Yesterday, President Trump released an executive order that would “guarantee fair banking for all Americans.” First reported by the Wall Street Journal a few days ago, this order is designed to stop efforts by the federal government to limit and block banking services to organizations and people on the political right.
The President’s executive order lists general examples that have occurred in the recent past, including federal government suggestions that financial institutions flag individuals who made transactions at companies like “Cabela’s” and “Bass Pro Shops,” or made payments that included terms like “Trump” or “MAGA.” Other examples cited by the administration include the closure by Bank of America of a Christian organization’s bank accounts based on that organization’s religious beliefs, and bank investigations of individuals involved in the January 6, 2021, attack on the U.S. Capitol. Even the President himself has asserted that both he and the First Lady have experienced what is called “debanking,” noting specific experiences of being blocked from opening bank accounts at JP Morgan Chase and Bank of America not long after leaving office in 2021.

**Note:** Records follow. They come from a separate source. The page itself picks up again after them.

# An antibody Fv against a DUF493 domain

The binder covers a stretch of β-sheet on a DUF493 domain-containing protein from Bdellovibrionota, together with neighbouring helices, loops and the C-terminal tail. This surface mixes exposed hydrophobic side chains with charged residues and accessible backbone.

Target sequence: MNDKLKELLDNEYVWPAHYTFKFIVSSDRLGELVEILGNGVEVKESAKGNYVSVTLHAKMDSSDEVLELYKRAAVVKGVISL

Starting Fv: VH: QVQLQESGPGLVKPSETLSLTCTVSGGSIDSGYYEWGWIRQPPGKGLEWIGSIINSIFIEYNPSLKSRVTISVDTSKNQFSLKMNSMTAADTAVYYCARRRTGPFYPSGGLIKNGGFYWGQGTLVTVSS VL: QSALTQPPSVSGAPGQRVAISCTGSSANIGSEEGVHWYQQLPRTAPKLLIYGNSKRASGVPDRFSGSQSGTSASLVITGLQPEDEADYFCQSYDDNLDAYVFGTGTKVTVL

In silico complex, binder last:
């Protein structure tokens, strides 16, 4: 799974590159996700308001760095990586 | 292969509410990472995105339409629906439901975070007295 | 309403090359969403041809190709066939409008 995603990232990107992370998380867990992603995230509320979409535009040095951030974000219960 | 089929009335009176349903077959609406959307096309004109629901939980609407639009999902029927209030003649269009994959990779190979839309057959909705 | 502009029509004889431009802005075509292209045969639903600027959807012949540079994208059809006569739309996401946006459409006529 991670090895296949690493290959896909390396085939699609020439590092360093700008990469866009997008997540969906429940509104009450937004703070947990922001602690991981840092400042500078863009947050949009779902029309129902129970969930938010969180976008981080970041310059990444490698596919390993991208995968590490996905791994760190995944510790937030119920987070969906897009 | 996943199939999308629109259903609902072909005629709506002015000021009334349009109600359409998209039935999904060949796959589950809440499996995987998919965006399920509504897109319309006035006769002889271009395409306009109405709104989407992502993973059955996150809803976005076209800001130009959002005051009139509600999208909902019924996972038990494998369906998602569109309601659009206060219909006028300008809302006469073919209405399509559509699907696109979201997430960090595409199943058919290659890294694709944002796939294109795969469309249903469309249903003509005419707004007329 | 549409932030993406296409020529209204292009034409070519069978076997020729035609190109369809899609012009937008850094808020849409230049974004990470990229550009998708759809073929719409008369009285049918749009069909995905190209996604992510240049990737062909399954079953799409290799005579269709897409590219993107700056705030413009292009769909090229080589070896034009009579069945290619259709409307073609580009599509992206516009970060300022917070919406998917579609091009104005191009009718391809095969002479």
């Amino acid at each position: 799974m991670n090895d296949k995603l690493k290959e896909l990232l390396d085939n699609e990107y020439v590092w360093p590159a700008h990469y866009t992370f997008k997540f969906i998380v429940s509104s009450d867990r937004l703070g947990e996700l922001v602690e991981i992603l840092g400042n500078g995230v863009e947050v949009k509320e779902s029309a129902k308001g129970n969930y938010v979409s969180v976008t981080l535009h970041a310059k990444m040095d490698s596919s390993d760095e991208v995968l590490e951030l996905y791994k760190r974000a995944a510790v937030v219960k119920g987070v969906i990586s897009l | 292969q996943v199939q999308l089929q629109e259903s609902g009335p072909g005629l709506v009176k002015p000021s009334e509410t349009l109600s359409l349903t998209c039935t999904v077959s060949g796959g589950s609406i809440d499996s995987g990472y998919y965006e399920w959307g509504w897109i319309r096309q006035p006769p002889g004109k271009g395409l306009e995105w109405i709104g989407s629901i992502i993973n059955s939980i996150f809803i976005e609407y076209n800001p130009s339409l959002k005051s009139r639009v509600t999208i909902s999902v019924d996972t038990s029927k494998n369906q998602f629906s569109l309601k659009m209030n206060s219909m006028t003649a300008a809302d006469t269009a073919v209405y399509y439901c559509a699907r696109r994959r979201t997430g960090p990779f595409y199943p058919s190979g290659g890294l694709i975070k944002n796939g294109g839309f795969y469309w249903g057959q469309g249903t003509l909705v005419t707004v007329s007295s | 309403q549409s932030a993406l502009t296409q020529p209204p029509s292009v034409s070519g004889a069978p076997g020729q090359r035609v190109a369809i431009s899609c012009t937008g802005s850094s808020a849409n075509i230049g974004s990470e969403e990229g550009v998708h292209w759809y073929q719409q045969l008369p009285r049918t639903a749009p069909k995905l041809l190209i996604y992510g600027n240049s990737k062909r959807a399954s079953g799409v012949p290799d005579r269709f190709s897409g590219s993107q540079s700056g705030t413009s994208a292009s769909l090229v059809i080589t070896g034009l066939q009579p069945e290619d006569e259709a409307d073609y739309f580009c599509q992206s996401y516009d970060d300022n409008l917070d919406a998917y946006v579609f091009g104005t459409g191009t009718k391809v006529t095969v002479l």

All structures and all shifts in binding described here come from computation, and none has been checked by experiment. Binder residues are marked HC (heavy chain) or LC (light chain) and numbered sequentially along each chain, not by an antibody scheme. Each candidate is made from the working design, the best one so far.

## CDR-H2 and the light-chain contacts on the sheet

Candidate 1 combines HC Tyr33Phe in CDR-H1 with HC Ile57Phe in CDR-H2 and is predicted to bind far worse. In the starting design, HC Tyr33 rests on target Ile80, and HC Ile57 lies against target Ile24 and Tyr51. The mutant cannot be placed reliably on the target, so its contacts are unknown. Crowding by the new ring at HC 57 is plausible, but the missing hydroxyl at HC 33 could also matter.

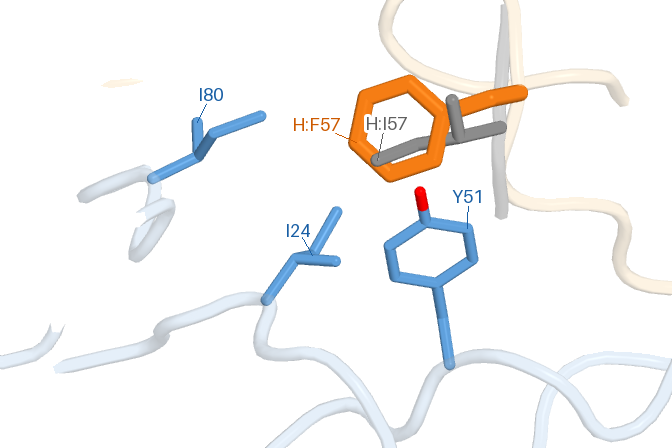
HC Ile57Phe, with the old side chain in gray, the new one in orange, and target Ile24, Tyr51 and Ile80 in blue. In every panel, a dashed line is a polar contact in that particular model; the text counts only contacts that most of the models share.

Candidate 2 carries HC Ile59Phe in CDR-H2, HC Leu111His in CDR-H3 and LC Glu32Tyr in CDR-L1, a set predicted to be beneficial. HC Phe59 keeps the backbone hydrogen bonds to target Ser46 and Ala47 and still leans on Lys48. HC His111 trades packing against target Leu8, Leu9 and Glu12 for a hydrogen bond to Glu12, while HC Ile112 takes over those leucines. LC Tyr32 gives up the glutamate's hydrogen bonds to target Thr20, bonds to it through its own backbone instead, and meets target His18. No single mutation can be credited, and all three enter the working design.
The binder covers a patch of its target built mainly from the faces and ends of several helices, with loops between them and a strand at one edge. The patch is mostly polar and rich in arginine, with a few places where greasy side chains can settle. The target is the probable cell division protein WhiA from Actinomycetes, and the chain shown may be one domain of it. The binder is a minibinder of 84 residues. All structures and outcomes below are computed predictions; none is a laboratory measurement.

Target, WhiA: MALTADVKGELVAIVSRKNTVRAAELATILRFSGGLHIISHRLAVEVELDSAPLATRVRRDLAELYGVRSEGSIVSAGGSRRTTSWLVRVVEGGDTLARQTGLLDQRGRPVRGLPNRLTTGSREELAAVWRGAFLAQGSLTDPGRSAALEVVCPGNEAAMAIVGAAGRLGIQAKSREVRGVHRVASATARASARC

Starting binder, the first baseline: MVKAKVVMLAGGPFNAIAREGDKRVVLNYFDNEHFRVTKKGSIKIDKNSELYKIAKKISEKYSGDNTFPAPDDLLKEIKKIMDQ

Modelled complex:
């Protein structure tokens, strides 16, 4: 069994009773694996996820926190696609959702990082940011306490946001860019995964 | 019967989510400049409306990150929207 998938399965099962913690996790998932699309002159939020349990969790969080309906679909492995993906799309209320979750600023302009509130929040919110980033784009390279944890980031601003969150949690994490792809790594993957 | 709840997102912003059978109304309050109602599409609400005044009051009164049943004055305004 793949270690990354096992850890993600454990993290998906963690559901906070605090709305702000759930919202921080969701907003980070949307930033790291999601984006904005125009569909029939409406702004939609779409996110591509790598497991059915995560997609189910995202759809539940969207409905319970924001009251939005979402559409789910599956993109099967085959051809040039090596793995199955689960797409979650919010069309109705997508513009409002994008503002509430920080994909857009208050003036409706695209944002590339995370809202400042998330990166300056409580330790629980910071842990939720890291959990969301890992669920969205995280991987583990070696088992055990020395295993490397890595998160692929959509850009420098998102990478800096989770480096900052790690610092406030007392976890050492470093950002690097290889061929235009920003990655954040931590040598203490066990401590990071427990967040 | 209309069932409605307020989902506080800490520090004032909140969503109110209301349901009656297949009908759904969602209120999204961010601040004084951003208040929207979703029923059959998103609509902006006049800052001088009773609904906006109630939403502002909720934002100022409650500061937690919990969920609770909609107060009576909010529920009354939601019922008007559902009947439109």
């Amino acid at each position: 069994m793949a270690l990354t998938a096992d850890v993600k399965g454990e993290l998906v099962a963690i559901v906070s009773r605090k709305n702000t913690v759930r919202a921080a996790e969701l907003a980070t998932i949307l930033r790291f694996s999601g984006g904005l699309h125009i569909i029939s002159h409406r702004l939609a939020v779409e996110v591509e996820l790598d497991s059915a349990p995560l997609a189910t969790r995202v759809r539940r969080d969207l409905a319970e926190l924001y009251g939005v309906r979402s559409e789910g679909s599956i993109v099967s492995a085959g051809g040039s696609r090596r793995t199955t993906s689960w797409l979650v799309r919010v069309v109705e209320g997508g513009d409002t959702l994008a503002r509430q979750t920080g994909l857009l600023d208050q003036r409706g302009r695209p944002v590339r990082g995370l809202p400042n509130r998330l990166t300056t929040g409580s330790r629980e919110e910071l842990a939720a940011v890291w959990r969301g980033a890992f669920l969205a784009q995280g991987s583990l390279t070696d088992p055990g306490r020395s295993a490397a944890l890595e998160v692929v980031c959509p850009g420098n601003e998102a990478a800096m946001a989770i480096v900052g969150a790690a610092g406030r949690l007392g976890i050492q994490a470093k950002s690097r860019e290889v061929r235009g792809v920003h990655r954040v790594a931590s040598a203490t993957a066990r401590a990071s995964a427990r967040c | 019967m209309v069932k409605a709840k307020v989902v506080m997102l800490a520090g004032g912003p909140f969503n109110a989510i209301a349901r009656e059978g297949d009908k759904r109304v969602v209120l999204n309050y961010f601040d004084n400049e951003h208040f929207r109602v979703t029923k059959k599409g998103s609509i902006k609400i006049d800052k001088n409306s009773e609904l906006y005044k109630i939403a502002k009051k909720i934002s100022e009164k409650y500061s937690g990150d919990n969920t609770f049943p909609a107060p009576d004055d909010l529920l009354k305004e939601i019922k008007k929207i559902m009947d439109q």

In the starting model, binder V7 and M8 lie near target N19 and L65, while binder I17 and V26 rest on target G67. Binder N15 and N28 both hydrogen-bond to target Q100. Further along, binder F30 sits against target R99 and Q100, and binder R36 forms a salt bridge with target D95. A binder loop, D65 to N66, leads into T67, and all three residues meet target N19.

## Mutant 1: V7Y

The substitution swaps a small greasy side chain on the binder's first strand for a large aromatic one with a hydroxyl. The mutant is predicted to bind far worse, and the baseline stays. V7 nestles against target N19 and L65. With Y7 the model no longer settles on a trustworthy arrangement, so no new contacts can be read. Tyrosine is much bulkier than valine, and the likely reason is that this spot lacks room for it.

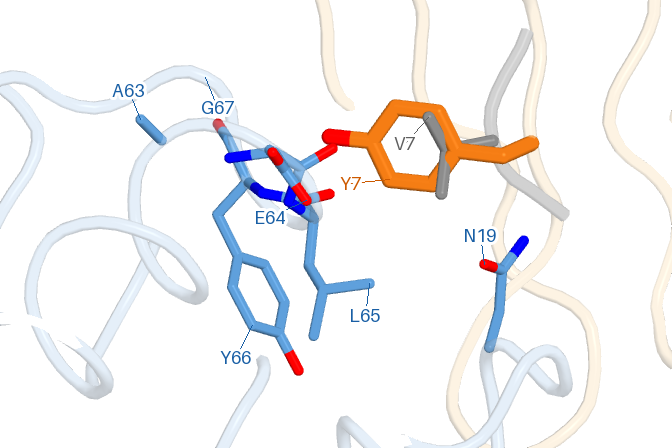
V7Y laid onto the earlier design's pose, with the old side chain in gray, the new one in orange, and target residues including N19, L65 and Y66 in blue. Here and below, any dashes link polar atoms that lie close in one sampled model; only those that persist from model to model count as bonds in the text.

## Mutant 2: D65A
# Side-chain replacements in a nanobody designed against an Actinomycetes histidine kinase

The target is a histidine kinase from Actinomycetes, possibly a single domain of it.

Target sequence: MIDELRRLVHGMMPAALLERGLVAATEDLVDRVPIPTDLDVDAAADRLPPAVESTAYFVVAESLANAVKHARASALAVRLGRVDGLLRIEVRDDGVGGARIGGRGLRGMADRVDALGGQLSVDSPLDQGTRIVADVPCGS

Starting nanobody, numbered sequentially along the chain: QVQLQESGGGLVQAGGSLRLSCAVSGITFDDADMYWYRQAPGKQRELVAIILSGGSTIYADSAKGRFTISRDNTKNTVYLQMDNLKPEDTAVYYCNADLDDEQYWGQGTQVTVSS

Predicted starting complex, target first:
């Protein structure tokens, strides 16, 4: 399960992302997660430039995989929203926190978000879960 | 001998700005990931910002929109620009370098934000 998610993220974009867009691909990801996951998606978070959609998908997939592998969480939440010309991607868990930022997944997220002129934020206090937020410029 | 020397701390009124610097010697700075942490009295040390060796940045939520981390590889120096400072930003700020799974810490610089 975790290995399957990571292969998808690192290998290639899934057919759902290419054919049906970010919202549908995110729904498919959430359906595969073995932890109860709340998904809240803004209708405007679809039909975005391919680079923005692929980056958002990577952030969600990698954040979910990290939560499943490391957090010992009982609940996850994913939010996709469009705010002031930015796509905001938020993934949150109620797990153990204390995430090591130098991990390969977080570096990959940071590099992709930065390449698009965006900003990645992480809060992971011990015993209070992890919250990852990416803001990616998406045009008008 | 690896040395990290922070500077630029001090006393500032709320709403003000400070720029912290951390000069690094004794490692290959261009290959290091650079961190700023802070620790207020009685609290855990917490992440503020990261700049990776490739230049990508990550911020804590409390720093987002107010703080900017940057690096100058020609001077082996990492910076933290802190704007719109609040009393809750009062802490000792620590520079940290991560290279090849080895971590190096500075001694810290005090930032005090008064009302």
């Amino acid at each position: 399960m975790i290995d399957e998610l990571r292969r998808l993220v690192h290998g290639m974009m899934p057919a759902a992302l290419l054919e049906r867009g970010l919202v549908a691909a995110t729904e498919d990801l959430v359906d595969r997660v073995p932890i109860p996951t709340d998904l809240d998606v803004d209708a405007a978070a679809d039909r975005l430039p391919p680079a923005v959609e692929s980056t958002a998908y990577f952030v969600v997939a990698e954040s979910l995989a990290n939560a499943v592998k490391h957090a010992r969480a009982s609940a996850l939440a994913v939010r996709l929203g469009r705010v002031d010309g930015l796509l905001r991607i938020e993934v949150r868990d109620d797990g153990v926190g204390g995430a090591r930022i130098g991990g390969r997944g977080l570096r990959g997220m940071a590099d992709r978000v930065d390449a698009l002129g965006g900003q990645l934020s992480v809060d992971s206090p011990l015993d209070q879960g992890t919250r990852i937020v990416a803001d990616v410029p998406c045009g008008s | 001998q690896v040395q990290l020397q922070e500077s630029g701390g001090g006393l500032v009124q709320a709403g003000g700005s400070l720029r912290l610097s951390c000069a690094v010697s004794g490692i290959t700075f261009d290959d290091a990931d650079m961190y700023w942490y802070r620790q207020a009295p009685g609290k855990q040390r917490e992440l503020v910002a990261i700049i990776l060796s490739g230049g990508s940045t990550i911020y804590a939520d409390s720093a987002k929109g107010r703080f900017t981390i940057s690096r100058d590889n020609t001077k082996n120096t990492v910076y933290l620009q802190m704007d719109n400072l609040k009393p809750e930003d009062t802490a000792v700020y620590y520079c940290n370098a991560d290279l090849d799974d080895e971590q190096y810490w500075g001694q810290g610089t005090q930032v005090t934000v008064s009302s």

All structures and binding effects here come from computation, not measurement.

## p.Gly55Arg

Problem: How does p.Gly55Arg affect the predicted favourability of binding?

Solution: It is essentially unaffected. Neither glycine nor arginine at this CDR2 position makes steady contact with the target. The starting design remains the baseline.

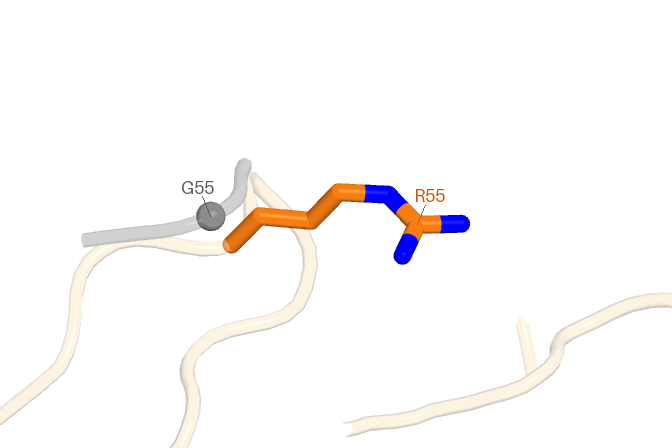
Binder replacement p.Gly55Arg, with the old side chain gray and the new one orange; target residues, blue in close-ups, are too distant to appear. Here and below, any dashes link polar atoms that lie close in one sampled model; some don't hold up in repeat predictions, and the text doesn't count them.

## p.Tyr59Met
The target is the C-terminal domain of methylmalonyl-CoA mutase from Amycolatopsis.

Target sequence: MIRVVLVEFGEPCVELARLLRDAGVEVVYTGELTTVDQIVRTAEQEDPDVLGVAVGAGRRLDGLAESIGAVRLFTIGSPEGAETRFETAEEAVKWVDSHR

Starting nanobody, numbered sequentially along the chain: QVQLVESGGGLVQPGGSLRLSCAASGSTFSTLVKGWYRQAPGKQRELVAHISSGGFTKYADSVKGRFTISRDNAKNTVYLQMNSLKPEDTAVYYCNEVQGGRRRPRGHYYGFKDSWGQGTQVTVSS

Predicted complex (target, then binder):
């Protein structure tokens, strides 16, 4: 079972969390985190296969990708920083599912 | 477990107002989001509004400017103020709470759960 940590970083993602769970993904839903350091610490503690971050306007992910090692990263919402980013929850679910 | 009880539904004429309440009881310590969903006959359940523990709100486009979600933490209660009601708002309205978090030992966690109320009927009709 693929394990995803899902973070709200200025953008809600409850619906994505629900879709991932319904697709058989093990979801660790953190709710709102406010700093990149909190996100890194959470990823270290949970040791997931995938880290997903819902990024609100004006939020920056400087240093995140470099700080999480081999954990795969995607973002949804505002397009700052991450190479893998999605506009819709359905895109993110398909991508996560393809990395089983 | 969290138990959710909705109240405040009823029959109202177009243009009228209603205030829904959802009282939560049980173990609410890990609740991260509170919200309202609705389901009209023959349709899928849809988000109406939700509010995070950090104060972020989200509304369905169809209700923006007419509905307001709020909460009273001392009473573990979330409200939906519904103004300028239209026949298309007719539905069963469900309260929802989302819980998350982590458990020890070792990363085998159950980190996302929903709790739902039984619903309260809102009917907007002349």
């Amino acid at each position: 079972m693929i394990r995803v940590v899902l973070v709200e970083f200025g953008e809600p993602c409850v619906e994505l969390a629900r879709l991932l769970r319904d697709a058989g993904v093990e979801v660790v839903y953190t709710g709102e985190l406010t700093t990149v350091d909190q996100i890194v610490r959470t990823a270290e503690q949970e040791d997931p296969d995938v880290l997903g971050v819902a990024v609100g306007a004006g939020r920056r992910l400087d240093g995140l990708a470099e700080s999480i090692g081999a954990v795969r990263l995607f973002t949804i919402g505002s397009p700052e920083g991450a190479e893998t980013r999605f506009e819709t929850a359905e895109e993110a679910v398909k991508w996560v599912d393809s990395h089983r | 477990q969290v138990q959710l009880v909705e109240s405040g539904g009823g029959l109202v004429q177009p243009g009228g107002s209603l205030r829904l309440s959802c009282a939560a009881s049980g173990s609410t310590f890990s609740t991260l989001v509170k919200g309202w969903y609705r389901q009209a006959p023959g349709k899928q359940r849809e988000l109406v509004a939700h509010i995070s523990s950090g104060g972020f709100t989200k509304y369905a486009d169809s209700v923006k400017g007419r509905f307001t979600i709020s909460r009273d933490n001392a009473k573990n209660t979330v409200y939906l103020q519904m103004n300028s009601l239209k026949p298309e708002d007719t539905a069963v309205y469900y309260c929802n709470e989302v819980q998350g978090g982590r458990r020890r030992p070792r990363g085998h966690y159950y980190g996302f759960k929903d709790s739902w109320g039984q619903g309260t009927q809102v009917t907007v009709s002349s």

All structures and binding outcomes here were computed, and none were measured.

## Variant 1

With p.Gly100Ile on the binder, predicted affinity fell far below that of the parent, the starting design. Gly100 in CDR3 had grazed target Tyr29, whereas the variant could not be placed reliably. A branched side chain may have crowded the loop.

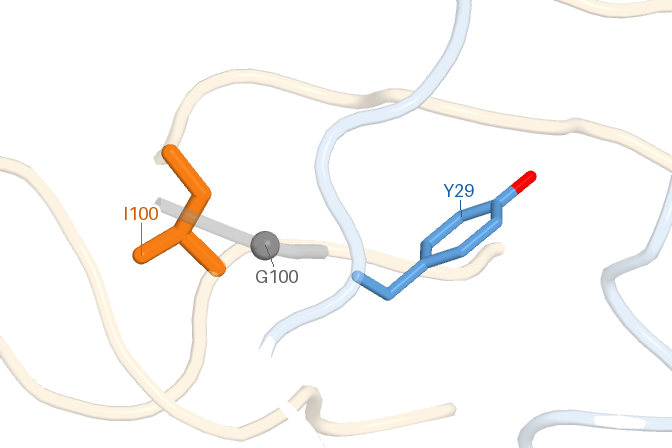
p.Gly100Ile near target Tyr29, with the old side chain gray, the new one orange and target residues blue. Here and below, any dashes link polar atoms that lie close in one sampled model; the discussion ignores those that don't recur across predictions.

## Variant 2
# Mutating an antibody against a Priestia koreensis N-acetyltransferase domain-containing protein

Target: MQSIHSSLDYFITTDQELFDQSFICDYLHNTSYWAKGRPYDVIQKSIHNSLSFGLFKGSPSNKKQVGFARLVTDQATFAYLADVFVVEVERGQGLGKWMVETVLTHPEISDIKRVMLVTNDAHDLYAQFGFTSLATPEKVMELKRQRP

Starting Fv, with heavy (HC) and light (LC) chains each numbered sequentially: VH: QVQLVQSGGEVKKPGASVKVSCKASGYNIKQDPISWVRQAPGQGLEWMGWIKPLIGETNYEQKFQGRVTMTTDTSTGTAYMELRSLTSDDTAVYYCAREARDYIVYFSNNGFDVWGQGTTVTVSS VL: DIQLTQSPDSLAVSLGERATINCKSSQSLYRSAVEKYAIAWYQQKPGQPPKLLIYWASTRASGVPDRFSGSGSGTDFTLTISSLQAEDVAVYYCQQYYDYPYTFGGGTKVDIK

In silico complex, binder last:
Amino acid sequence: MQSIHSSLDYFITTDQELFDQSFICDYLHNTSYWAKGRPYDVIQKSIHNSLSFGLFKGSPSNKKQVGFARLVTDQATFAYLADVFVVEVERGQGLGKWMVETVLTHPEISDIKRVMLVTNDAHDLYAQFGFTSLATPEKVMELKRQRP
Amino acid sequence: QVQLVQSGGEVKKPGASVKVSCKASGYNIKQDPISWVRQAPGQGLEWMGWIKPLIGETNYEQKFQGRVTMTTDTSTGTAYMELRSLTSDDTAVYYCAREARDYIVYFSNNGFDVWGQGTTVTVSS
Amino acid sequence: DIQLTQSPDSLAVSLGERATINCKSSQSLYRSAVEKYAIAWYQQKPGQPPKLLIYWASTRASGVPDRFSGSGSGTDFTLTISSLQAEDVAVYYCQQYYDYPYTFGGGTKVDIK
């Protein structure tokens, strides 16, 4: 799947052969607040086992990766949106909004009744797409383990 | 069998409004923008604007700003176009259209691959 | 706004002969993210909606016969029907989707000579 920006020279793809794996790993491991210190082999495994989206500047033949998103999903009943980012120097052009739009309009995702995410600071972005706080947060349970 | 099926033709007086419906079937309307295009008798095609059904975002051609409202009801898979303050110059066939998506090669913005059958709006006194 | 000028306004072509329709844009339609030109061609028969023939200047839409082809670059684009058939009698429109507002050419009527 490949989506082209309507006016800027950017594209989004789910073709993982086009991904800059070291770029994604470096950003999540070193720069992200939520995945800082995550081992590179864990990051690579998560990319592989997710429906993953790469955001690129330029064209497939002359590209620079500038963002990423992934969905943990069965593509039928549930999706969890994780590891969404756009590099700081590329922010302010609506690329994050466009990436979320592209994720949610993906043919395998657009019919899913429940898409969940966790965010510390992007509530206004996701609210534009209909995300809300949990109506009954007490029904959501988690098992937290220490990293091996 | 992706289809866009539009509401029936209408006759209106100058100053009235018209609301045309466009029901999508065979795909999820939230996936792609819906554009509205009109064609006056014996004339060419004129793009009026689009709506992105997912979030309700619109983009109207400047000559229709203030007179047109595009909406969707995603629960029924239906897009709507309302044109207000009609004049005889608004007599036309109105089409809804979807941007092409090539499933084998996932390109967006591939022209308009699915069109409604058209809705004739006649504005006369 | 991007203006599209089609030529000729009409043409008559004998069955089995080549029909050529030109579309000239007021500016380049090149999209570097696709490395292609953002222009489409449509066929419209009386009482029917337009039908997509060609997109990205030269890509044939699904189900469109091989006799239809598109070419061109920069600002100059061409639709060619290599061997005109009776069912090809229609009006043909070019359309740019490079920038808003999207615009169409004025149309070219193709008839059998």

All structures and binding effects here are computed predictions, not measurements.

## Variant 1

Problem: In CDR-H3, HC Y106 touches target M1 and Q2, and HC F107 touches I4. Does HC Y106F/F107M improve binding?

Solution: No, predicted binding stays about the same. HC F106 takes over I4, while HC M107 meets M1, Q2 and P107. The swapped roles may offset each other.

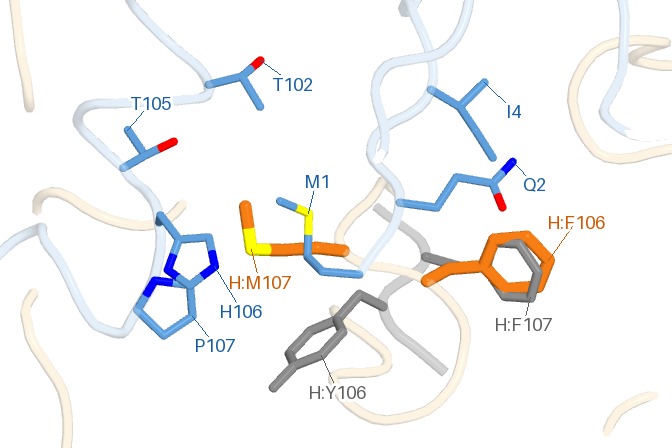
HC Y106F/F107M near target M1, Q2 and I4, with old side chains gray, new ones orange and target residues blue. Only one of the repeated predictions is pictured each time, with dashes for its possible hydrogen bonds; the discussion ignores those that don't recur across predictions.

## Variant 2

As researchers from liberal and conservative think tanks have observed, as well as leading political leaders from both the left and right sides of the aisle, debanking is a problem, and has been one for a long time now. Both cite similar regulations that helped create the environment that allowed these actions to take place, but each side cites complaints from very different sorts of people. While conservatives cite negative experiences from people in MAGA world and other organizations in their ecosystem, liberals note experiences from lower income and less educated Americans without steady employment as a bigger concern than customers deprived of service for political or business philosophies. According to Aaron Klein from Brookings, 10% of Black, Hispanic, and Native American households are unbanked, and those with disabilities are even more likely to lack a bank account.
Both sides note the negative effects that anti-money laundering (AML) laws have had on the increasing prevalence of debanking, including Bank Secrecy Act rules and Know Your Customer regulations. Suspicious activity reports (SARs) are another onerous regulatory requirement, where banks must report when they have reason to believe their customer is engaged in dubious behavior. These reports have proliferated over the years, going from less than 300,000 reported SARs in 2003 to over 2.5 million in 2023. Each SAR requires at least two hours of processing time by banks, though some banks claim this is actually more like 20 hours per SAR filing. So, one can understand how banks can easily lean toward avoiding taking on customers who may take more work for them to handle than others. Those without consistent employment, who make more cash-heavy transactions (like tipped workers), and tend to make more “suspicious” (in the eyes of the government) transactions come to mind.
These efforts were supercharged over time, first by actions under Operation Choke Point in 2014 to go after firearm dealers, payday lenders, and other groups with a perceived high risk for fraud and money laundering. This was followed more recently by Biden Administration efforts informally tagged as “Operation Choke Point 2.0” that targeted crypto, conservative organizations, and other groups seen as having potential reputational risks. Both these and prior policy efforts relied on a 1996 rulemaking that noted “reputational risk” as a key way to measure a bank’s operations, and that “negative publicity” could affect a bank’s reputational risk.
Utilization of reputational risk, a qualitative assessment that is hard to accurately measure, opened the door to all kinds of mischief, including the ability to target institutions and organizations that were not supportive of the politics of the party in power at the time. Which is exactly what happened during the Biden Administration.
The President’s Executive Order specifies actions that would seem to rectify issues that have come up in recent years. It blocks the denial of access to financial services on the basis of political beliefs and affiliations and requires the use of objective risk-based analysis to make these individual decisions. It also removes the use of reputational risk in the analysis of banks or financial institutions.
The latter issue of ending the use of reputational risk in financial institutional analysis is an obvious one, as it removes language from federal regulations that future administrations could have wielded against organizations deemed “unsavory” (translation: politically opposed) in their worldview. The former issue merits further discussion, however.
By blocking the limiting of access on the basis of political beliefs, the executive order adds more restrictions to financial institutions on whom they can decide to provide services. Previously, banks—like most private entities—had wide leeway on who they can work with. A bank account is not a protected right. Nor is being served at a restaurant, or being able to buy a shirt at a department store. The Civil Rights Act rightly added race as a protected class that limited this “right of refusal.” This EO effectively expands government intervention into banking in new ways that the Trump Administration may come to regret. A future Democratic administration could, for instance, require a bank to engage in business with unsavory individuals or organizations that serve a left-wing social cause. Or the government could allege that denial of a loan application was the result of conservative political bias, even if that decision had been made purely for financial reasons.
In other words, the administration should beware of unintended consequences. It is prudent to scale back subjective regulatory metrics by ending the qualitative reputational risk analysis. But allowing the federal government to expand its regulatory authority by effectively telling banks who they are required to serve could bring unwelcome winds from the wrong direction.